EXERCISE AIM
Going through the records that follow, please count the lines with "binding" in them and give only the count.

(Records from a data collection)
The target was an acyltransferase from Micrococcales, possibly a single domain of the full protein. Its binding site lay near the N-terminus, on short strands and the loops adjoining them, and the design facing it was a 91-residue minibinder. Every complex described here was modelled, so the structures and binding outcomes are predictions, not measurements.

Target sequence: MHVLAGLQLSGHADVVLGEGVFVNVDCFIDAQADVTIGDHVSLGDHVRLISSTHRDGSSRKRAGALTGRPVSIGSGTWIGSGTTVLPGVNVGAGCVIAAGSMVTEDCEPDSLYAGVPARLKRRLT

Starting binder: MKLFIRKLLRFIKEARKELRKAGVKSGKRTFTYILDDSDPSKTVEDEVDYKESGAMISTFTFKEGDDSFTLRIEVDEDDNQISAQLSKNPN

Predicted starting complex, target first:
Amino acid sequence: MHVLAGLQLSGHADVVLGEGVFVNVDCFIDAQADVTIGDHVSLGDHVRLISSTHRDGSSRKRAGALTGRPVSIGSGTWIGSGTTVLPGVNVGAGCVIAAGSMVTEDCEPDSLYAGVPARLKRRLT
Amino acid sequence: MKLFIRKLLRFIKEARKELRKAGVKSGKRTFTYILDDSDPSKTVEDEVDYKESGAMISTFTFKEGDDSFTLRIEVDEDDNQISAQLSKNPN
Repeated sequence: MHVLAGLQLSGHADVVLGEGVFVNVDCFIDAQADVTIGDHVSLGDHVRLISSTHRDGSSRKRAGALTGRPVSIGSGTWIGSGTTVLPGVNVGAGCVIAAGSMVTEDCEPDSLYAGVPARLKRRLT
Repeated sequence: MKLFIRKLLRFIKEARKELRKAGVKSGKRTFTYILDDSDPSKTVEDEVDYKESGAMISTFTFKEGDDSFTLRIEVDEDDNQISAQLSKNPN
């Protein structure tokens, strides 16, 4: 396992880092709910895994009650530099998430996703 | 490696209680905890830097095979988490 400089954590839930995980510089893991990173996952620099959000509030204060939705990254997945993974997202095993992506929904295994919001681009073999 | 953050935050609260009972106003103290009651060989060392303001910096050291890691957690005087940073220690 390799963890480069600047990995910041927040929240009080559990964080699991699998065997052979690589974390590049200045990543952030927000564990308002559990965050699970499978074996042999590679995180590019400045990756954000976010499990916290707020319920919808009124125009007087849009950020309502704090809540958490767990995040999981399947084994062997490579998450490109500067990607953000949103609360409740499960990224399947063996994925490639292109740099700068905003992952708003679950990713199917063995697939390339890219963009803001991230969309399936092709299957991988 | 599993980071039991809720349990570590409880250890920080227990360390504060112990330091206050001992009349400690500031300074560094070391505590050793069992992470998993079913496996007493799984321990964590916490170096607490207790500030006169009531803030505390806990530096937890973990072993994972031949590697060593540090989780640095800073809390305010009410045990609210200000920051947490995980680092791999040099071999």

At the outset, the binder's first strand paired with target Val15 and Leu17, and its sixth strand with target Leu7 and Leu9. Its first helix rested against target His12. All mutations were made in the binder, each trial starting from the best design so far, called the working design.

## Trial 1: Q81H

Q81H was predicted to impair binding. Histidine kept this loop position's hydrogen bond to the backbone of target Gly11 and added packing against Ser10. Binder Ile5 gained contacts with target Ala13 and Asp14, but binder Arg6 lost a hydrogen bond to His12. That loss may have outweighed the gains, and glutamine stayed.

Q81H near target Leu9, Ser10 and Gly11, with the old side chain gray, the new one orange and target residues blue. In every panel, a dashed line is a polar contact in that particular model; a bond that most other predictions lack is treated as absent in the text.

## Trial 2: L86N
...
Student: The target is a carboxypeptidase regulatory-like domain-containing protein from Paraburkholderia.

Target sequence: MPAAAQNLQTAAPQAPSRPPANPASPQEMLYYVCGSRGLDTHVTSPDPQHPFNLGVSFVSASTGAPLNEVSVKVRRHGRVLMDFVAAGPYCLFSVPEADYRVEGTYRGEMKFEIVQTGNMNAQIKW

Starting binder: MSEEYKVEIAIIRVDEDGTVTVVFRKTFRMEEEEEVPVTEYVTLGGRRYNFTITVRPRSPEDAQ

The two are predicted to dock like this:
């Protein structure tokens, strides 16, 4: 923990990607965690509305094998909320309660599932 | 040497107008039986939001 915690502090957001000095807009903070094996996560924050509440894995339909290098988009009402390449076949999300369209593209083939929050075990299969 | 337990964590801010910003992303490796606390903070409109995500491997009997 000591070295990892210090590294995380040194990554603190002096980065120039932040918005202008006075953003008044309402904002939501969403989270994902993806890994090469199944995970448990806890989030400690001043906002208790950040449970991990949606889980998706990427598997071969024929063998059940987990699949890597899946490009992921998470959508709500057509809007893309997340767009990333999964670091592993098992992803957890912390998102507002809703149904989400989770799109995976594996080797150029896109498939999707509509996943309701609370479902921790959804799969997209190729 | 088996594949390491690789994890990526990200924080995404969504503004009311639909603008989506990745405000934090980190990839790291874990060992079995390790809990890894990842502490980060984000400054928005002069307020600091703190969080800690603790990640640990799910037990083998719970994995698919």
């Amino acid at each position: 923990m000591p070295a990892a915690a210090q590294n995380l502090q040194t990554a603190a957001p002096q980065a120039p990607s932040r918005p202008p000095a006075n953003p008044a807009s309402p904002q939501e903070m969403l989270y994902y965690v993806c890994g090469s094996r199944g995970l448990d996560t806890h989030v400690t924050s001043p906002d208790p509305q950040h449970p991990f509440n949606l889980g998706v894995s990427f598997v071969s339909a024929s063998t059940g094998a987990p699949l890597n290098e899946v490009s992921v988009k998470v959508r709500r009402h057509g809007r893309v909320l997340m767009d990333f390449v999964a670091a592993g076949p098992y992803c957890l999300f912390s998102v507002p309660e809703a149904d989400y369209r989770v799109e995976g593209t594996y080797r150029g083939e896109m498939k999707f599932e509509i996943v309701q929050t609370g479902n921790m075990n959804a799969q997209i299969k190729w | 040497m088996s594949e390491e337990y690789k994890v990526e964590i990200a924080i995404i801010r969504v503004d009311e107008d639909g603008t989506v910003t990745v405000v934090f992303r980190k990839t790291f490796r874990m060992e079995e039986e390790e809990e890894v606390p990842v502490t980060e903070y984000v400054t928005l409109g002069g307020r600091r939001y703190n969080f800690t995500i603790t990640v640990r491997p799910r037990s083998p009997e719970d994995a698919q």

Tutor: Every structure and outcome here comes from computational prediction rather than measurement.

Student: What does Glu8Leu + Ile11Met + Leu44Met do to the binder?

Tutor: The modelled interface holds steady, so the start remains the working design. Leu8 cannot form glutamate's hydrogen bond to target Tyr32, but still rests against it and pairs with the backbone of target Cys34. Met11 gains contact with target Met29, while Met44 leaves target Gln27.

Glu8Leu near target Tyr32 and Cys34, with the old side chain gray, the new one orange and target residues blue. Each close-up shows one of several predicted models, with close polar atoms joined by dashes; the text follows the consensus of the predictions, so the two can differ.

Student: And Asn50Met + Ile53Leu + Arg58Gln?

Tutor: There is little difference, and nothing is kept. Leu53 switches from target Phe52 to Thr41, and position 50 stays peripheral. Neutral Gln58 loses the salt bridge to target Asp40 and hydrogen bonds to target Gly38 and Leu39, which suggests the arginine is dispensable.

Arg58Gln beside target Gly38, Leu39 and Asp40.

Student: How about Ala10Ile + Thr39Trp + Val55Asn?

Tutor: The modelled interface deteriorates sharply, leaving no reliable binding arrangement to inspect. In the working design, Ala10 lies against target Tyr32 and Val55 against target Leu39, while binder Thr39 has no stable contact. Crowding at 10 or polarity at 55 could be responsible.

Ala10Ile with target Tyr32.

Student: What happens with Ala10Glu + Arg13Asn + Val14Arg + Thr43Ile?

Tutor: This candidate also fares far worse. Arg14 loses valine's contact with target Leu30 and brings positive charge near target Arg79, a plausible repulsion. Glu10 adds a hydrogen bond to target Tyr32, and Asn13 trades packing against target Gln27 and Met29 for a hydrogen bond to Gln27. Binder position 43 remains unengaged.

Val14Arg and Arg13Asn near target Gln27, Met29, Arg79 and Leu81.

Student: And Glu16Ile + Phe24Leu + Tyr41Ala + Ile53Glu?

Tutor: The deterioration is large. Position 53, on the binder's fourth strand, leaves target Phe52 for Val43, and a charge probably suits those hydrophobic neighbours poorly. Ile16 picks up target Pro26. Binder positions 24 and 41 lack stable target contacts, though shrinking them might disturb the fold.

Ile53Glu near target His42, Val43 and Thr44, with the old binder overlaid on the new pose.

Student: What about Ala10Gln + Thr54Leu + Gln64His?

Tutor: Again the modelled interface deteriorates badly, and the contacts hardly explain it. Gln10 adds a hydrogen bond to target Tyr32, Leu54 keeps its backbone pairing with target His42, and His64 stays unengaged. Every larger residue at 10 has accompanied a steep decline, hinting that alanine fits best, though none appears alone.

COMPLETED TASK
3